Senior legal advisers to the military campaign say that unarmed civilians, whether living in towns or fleeing the fighting, are clearly meant to be protected by the United Nations resolution, while opposition forces taking an active part in combat away from cities are currently seen as falling outside of its protection. But one such official acknowledged that there are other situations that are much less clear.
Noncombatants and the various shades of opposition, resistance and rebellion “are so intermixed that it is not feasible to discern where the boundary between the civilians and opposition forces lie,” the official said. “There are also those civilians entitled to protection that may be armed in order to protect their families, homes, businesses, and communities. Other civilians may join the rebels at certain stages, becoming armed combatants, and then decide to return home for whatever reason, thus transitioning back to civilian non-combatants.”
At times when the rebels are gaining ground, the allies fear that the rebels will inevitably try to take loyalist cities by force, and could end up endangering or even killing civilians there. That is what prompted the coalition’s warnings to the rebels, administration officials said.
The specifics of the warnings — like when they were conveyed, who delivered them, and to which rebel leaders — remained unclear.
The traditional laws of war distinguish between combatants, who may be lawfully attacked, and civilians, who generally must be protected. Civilians who pick up weapons and join in fighting can be lawfully attacked as long as they are directly participating in hostilities.

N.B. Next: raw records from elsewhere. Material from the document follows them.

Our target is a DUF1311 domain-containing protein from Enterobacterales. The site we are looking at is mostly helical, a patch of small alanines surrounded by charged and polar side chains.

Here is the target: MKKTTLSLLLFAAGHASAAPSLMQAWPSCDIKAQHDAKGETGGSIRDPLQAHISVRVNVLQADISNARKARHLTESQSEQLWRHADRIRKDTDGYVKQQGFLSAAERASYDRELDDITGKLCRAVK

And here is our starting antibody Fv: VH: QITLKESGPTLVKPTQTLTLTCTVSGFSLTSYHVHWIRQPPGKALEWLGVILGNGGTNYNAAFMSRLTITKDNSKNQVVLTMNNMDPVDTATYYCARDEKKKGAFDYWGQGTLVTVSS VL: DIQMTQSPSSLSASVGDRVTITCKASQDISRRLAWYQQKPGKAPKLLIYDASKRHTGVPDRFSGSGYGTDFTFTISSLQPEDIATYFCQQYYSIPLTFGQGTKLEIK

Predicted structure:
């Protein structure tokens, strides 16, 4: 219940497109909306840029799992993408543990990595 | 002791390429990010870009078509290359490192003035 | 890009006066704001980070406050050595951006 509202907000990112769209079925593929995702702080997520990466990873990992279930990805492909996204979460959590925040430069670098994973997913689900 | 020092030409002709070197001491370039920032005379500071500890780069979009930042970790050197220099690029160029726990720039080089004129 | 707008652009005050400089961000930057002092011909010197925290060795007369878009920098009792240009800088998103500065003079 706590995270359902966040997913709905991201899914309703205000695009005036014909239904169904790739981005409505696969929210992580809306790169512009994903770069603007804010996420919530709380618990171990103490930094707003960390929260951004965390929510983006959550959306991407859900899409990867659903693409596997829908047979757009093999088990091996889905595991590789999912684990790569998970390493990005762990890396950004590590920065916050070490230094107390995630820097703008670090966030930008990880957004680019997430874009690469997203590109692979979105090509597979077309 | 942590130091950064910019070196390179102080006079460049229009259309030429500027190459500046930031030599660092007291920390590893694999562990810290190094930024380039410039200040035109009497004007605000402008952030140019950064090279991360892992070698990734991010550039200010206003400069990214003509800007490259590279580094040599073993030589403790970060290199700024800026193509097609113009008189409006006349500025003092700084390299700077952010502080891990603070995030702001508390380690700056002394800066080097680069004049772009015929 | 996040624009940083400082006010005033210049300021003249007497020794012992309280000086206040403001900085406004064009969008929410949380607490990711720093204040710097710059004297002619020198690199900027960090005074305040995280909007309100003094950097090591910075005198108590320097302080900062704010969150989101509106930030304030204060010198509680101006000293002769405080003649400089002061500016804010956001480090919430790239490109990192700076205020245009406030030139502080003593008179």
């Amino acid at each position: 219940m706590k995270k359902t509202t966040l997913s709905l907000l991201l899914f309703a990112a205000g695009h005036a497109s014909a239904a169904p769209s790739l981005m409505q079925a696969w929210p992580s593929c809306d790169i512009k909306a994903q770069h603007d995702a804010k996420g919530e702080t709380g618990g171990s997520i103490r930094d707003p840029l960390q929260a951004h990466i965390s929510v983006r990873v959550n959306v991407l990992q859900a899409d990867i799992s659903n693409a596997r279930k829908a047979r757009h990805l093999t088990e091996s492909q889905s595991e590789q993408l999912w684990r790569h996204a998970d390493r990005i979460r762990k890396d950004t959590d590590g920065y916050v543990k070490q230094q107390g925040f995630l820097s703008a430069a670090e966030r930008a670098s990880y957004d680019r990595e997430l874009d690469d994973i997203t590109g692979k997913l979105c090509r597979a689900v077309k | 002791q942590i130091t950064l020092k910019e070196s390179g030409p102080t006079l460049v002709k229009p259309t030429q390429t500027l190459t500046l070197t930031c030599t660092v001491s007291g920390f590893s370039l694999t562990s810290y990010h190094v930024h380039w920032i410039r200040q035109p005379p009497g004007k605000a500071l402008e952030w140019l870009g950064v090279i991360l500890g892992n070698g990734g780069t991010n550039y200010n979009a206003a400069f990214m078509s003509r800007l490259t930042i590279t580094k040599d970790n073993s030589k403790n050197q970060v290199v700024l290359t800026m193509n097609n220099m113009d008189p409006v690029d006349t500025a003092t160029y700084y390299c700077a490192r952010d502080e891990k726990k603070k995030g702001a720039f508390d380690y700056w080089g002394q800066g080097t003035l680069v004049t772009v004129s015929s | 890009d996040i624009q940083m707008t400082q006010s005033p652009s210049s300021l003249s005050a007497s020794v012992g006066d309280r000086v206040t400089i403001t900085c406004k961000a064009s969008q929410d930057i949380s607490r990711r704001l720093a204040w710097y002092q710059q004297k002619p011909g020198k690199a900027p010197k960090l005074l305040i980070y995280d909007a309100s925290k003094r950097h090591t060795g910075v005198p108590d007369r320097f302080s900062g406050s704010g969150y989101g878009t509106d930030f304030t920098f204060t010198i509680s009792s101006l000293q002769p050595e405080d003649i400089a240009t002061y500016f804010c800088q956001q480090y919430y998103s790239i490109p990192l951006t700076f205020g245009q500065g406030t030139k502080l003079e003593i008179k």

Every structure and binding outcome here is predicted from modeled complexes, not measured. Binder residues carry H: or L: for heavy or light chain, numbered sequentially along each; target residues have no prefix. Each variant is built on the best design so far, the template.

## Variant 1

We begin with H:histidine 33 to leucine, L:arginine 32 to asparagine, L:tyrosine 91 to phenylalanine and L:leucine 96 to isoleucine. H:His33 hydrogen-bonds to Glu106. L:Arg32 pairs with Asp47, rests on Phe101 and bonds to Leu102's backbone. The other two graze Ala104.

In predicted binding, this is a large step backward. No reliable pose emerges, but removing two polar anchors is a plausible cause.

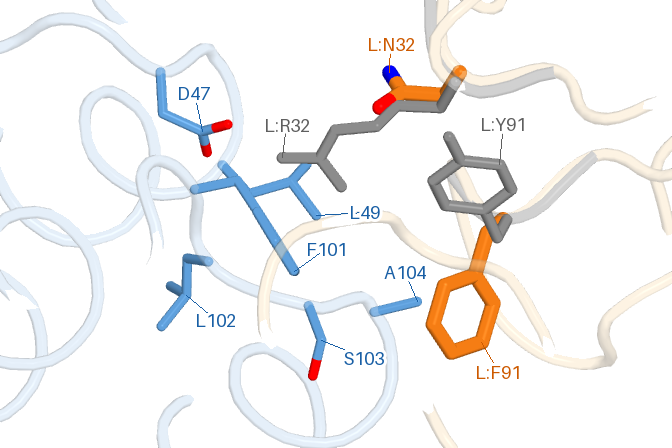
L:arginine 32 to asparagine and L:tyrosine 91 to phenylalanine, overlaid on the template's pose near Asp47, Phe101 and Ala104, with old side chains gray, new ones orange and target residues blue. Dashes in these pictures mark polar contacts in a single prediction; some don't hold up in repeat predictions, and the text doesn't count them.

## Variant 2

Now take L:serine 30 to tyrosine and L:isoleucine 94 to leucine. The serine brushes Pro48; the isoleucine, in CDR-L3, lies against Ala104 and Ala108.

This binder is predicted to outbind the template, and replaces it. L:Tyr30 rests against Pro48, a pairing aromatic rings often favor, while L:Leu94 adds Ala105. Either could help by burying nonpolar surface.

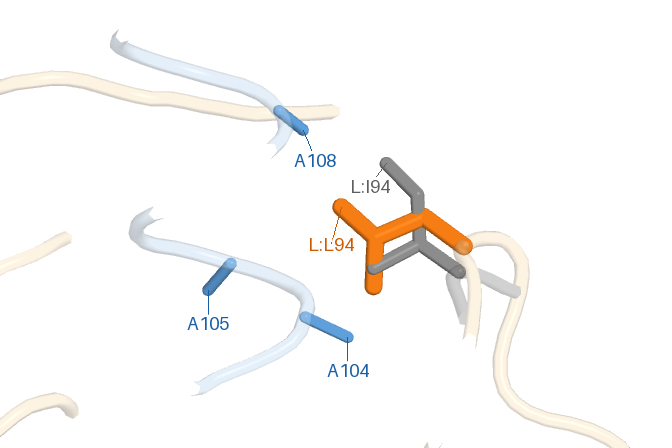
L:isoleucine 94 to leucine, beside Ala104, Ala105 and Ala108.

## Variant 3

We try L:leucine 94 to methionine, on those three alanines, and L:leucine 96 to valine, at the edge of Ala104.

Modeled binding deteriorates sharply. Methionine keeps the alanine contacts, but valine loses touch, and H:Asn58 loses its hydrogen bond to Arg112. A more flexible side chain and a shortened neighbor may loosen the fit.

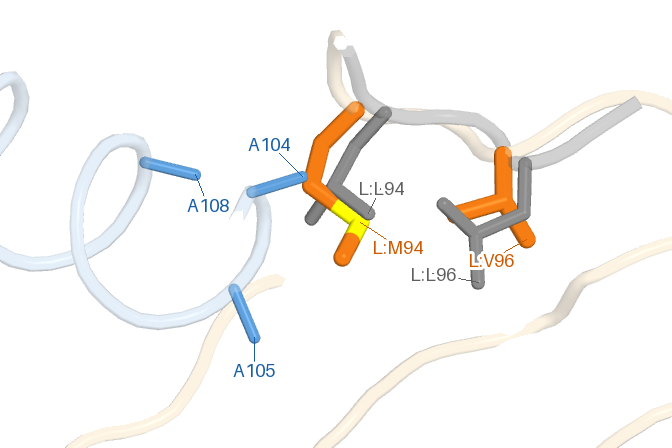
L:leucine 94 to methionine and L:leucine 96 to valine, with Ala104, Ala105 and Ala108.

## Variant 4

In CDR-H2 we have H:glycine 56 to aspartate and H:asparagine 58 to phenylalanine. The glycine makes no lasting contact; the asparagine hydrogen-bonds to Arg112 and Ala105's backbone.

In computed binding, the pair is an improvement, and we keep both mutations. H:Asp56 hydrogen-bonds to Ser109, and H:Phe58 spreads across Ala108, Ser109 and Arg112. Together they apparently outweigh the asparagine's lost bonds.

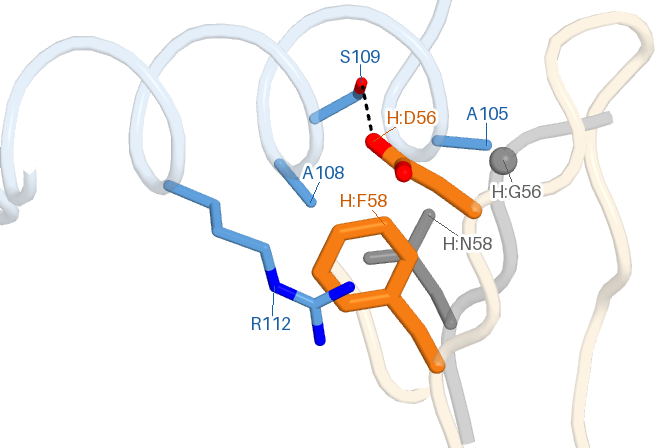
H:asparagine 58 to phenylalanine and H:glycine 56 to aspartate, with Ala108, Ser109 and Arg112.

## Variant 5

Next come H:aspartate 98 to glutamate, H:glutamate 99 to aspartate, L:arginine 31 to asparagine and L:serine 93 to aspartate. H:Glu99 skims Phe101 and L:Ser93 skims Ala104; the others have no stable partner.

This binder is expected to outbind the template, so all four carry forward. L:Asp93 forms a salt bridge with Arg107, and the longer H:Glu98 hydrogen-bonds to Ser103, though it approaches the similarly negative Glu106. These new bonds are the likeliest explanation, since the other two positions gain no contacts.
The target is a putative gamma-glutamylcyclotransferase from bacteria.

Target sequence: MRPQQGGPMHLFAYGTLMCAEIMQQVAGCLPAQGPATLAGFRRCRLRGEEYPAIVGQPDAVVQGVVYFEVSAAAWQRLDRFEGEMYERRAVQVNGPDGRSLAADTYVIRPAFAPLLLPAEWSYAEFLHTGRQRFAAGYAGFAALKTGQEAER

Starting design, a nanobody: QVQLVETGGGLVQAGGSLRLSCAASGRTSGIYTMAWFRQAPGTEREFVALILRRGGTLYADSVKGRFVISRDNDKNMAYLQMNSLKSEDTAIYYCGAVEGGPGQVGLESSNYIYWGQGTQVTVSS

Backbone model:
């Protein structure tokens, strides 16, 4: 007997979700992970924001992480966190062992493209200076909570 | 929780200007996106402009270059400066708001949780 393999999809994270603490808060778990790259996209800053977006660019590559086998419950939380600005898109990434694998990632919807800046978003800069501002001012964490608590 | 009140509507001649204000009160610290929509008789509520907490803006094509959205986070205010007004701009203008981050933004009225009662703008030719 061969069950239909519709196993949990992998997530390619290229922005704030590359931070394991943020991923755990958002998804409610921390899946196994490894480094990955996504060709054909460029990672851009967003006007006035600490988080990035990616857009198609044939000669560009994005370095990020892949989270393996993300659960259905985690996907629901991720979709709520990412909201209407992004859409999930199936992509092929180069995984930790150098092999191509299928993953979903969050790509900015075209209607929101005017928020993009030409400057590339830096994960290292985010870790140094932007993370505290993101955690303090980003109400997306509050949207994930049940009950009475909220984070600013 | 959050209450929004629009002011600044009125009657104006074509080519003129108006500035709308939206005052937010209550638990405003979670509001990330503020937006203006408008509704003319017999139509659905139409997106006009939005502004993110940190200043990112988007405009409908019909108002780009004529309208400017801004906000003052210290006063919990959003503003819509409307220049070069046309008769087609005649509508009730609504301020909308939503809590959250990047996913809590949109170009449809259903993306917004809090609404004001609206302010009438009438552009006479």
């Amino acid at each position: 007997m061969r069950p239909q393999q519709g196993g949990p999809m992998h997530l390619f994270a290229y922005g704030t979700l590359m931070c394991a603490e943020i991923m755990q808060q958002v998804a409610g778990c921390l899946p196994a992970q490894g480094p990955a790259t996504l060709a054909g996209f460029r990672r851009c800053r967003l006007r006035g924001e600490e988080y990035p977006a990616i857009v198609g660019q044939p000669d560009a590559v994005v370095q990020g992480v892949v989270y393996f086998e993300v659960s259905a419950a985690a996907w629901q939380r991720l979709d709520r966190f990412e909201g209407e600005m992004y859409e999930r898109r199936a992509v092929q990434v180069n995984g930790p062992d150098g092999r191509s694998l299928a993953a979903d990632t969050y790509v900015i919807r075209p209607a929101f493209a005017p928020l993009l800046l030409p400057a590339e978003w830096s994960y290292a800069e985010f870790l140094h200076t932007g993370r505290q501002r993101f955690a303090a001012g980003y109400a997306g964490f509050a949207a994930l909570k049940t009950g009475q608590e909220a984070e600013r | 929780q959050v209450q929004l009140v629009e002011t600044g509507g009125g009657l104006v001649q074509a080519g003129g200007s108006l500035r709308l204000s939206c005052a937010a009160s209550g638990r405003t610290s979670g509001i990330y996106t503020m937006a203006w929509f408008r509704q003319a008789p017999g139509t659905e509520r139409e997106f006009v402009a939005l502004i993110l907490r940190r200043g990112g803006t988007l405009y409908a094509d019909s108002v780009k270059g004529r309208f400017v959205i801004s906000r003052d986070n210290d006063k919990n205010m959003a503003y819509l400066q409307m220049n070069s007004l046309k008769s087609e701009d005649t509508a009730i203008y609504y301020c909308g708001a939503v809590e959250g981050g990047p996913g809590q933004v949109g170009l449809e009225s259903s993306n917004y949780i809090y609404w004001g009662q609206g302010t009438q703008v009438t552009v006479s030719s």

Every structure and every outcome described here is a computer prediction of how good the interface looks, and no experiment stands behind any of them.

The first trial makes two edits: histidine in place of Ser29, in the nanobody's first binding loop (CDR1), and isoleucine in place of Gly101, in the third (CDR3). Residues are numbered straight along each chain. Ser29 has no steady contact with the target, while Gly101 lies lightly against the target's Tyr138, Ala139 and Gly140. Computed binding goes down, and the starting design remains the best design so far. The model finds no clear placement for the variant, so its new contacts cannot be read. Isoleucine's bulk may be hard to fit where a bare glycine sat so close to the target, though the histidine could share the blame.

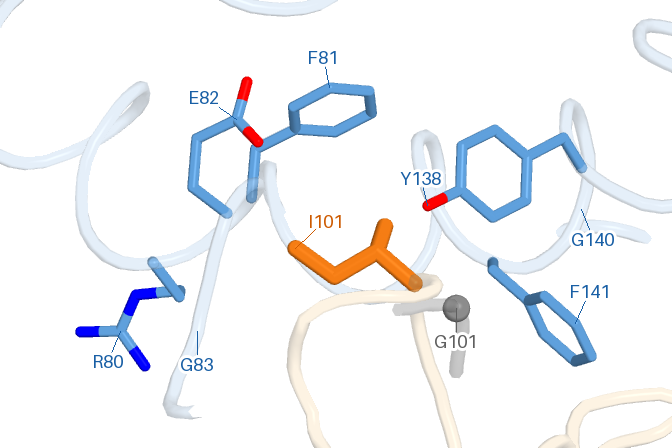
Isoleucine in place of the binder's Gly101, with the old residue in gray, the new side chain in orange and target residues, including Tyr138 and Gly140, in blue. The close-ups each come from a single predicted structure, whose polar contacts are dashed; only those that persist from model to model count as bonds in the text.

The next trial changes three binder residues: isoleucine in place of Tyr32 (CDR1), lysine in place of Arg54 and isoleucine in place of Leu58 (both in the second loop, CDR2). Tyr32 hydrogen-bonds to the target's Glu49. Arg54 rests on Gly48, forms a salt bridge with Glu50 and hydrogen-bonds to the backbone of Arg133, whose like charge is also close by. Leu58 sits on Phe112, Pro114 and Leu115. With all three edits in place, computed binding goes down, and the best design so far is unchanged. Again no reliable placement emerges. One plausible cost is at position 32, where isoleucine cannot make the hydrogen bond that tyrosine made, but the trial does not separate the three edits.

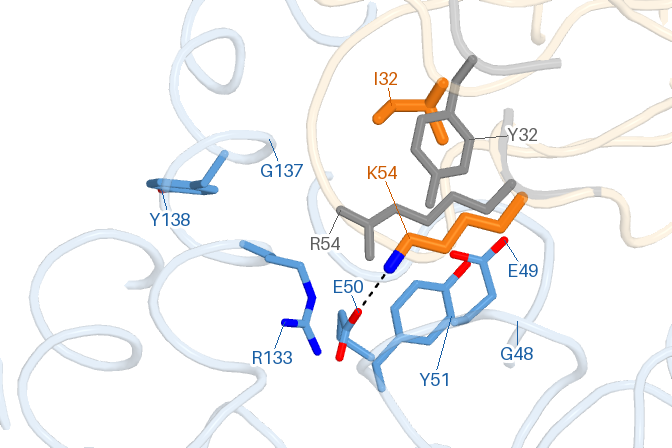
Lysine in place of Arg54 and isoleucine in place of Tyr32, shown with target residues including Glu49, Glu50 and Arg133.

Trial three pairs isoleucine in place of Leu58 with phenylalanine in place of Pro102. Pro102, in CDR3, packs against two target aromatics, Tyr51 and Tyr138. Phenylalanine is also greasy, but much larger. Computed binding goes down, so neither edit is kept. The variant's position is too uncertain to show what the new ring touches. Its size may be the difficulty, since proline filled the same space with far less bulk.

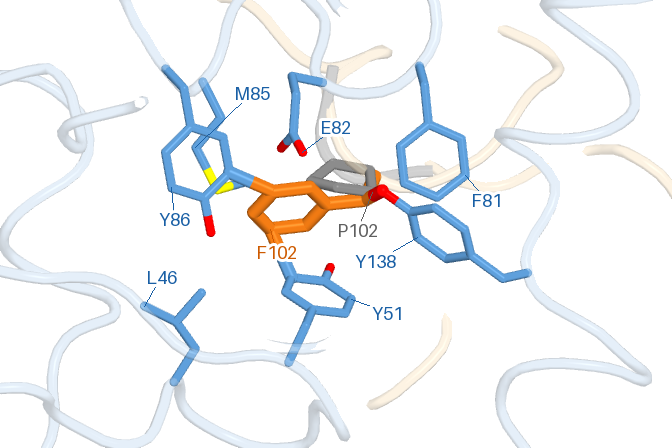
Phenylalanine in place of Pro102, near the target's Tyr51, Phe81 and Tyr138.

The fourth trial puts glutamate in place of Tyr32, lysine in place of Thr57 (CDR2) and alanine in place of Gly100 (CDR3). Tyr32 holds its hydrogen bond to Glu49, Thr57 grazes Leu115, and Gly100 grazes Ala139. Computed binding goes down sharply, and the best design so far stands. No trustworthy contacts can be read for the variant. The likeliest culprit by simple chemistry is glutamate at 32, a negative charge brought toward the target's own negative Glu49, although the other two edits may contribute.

But the laws of war are vague about how to categorize internal rebels, rather than external enemies. And the recognized government of a country — even an internationally despised one like the Qaddafi regime — is generally seen to have a right to use force to put down an armed insurrection, said David Glazier, a professor of national-security law at Loyola Law School-Los Angeles.
“I don’t know that we have distinguished between civilians who are truly nonparticipants in the conflict and who no one has any right to attack, and those civilians who have taken up arms in revolt against the government and so are legitimate targets,” Mr. Glazier sided. “This is all poorly defined. It really is all about politics, and not at all about law.”
On March 21, in a briefing with reporters, Tom Donilon, the national security advisor to President Obama, appeared not to distinguish between armed rebels and other citizens of Libya who opposed the Qaddafi government.
“They are citizens of Libya, and they are civilians,” he said, referring to the rebels. “They’re not military forces under the direction and control of Qaddafi.”
But that same day, General Carter Ham, the head of United States Africa Command, said that opposition forces with heavier weaponry would not qualify for protection the way civilians would, and he acknowledged that “it’s not a clear distinction, because we’re not talking about a regular military force — it’s a very problematic situation.”
“These are situations that brief much better at a headquarters than they do in the cockpit of an aircraft,” General Ham said, adding that “if it’s a situation where it’s unclear that it is civilians who may be being attacked, then those air crews are under instruction to be very cautious and not apply military force, again, unless they are convinced that doing so would be consistent with their mission to protect civilians.”